:: Data extract ::
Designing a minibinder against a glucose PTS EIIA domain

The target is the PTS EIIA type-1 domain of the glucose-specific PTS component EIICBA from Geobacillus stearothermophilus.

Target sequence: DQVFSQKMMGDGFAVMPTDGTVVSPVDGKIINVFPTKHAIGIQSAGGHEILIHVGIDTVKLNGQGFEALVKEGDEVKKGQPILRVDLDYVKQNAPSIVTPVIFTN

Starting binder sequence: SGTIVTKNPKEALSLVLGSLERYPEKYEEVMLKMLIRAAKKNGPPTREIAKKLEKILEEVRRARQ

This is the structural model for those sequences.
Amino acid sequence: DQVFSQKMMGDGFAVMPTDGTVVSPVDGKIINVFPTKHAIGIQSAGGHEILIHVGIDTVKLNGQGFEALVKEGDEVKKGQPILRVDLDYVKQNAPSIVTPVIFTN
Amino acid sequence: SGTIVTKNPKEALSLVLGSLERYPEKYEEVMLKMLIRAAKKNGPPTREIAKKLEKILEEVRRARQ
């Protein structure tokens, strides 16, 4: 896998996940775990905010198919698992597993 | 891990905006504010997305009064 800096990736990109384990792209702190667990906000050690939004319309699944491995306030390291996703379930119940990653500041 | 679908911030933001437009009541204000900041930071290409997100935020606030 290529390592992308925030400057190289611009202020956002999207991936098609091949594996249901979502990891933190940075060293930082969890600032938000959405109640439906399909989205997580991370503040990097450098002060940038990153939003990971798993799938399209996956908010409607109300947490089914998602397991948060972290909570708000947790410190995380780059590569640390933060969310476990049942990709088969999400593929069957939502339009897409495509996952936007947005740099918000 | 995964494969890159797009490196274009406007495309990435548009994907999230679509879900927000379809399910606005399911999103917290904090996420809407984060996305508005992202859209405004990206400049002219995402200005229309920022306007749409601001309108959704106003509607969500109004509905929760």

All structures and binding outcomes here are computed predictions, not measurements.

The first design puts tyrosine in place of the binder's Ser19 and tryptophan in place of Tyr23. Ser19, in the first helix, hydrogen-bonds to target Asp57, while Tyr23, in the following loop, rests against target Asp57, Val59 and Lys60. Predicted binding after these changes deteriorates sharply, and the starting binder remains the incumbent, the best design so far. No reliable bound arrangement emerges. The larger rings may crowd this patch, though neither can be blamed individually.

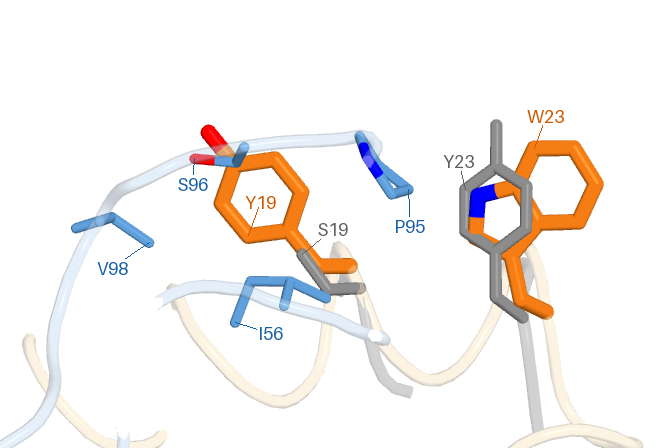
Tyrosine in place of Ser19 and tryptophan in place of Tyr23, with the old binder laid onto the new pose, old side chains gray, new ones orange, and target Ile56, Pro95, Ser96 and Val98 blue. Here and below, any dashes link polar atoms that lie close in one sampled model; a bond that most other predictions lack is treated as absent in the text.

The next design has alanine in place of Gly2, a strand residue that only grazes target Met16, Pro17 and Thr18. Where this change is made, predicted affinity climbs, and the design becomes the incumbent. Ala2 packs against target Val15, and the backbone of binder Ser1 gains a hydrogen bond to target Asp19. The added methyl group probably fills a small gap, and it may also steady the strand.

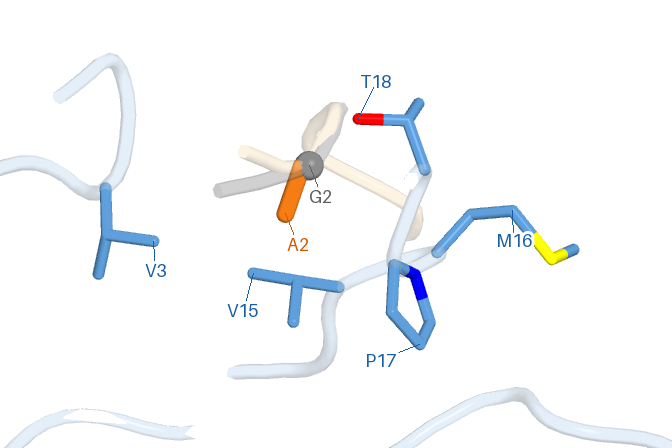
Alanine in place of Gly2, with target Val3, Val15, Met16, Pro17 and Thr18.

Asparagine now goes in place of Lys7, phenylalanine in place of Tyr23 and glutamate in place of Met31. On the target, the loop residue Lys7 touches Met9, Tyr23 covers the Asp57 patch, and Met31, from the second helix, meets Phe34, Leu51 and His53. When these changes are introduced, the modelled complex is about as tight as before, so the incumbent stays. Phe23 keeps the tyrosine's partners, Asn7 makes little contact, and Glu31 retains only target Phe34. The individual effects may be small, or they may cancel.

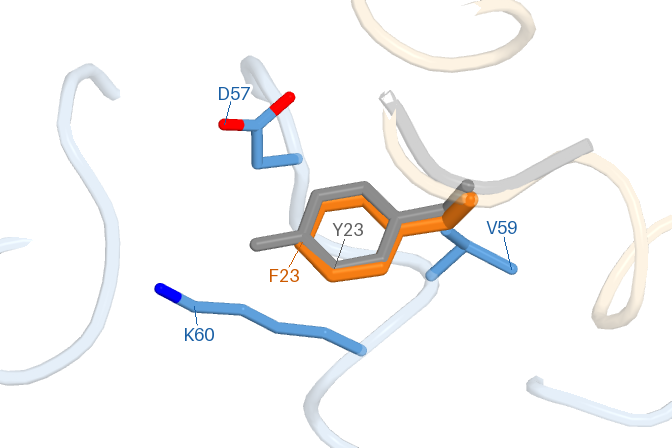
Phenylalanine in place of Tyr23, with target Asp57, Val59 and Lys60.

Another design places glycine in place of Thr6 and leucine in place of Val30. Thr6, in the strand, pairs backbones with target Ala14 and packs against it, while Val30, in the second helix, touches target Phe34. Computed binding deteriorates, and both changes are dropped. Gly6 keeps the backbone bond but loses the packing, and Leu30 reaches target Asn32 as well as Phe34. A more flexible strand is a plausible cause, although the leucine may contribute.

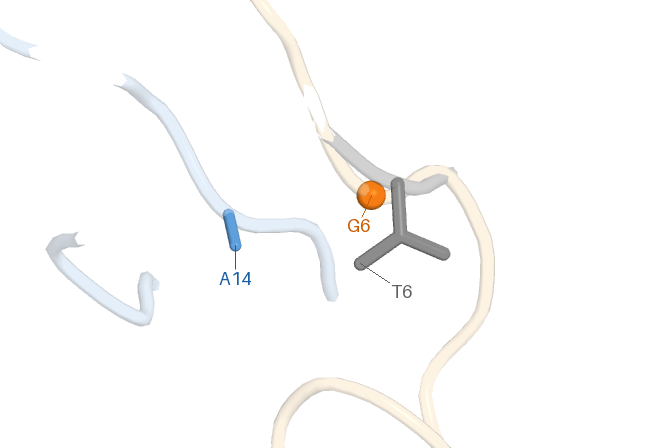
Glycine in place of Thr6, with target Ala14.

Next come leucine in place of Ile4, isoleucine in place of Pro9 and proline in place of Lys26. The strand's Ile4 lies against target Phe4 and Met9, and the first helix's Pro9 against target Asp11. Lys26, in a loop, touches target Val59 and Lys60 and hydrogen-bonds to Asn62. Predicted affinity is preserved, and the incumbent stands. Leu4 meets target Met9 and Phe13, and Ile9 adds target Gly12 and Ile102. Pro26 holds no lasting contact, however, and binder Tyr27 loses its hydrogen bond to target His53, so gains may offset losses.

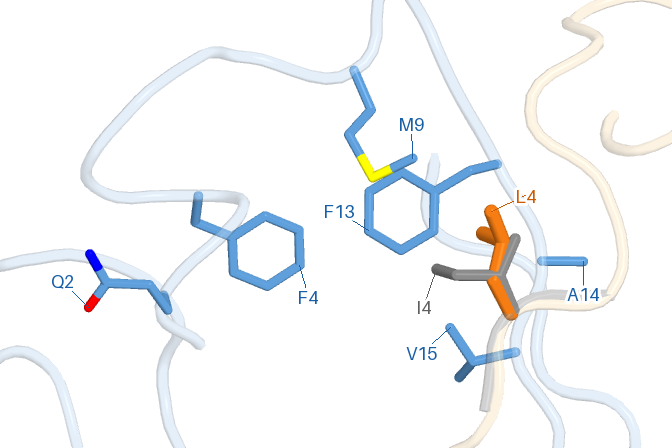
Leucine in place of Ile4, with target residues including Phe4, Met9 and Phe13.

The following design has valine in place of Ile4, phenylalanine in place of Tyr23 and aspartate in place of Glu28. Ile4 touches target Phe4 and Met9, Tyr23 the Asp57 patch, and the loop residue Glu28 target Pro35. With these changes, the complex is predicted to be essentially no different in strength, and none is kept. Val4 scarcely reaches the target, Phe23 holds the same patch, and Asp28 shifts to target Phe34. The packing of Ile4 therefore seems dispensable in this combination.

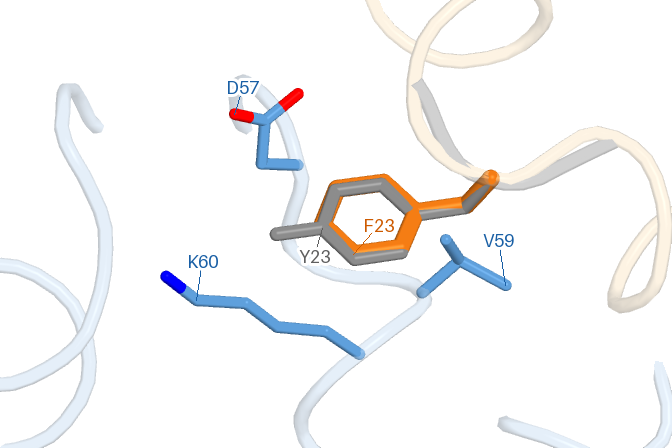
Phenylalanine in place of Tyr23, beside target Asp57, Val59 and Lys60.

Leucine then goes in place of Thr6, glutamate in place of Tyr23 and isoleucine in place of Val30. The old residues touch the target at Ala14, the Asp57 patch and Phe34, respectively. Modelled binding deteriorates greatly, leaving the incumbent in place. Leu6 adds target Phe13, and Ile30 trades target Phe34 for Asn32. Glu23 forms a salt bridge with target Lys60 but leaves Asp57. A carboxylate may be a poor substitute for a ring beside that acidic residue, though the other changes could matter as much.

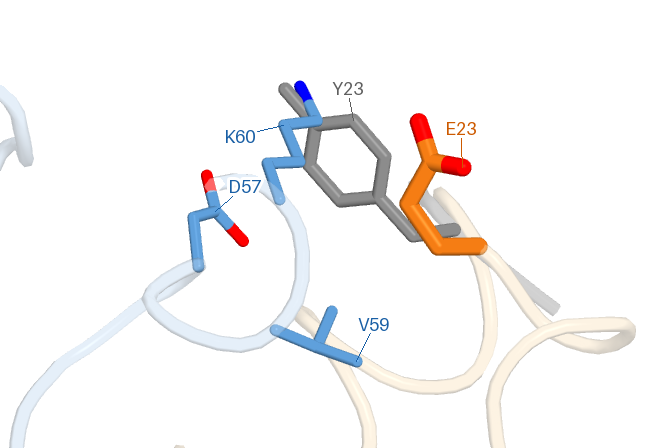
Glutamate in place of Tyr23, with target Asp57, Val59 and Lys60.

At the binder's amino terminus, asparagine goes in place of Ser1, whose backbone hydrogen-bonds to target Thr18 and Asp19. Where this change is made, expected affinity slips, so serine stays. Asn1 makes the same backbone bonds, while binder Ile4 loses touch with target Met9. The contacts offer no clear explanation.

:: What is needed ::
In the entries above, find the line with "Phenylalanine in place of Tyr23, with" and the line with "Glycine in place of Thr6, with target Ala14.". Write out exactly those two lines and every line between them, pictures excluded.

:: Task response ::
Phenylalanine in place of Tyr23, with target Asp57, Val59 and Lys60.

Another design places glycine in place of Thr6 and leucine in place of Val30. Thr6, in the strand, pairs backbones with target Ala14 and packs against it, while Val30, in the second helix, touches target Phe34. Computed binding deteriorates, and both changes are dropped. Gly6 keeps the backbone bond but loses the packing, and Leu30 reaches target Asn32 as well as Phe34. A more flexible strand is a plausible cause, although the leucine may contribute.

Glycine in place of Thr6, with target Ala14.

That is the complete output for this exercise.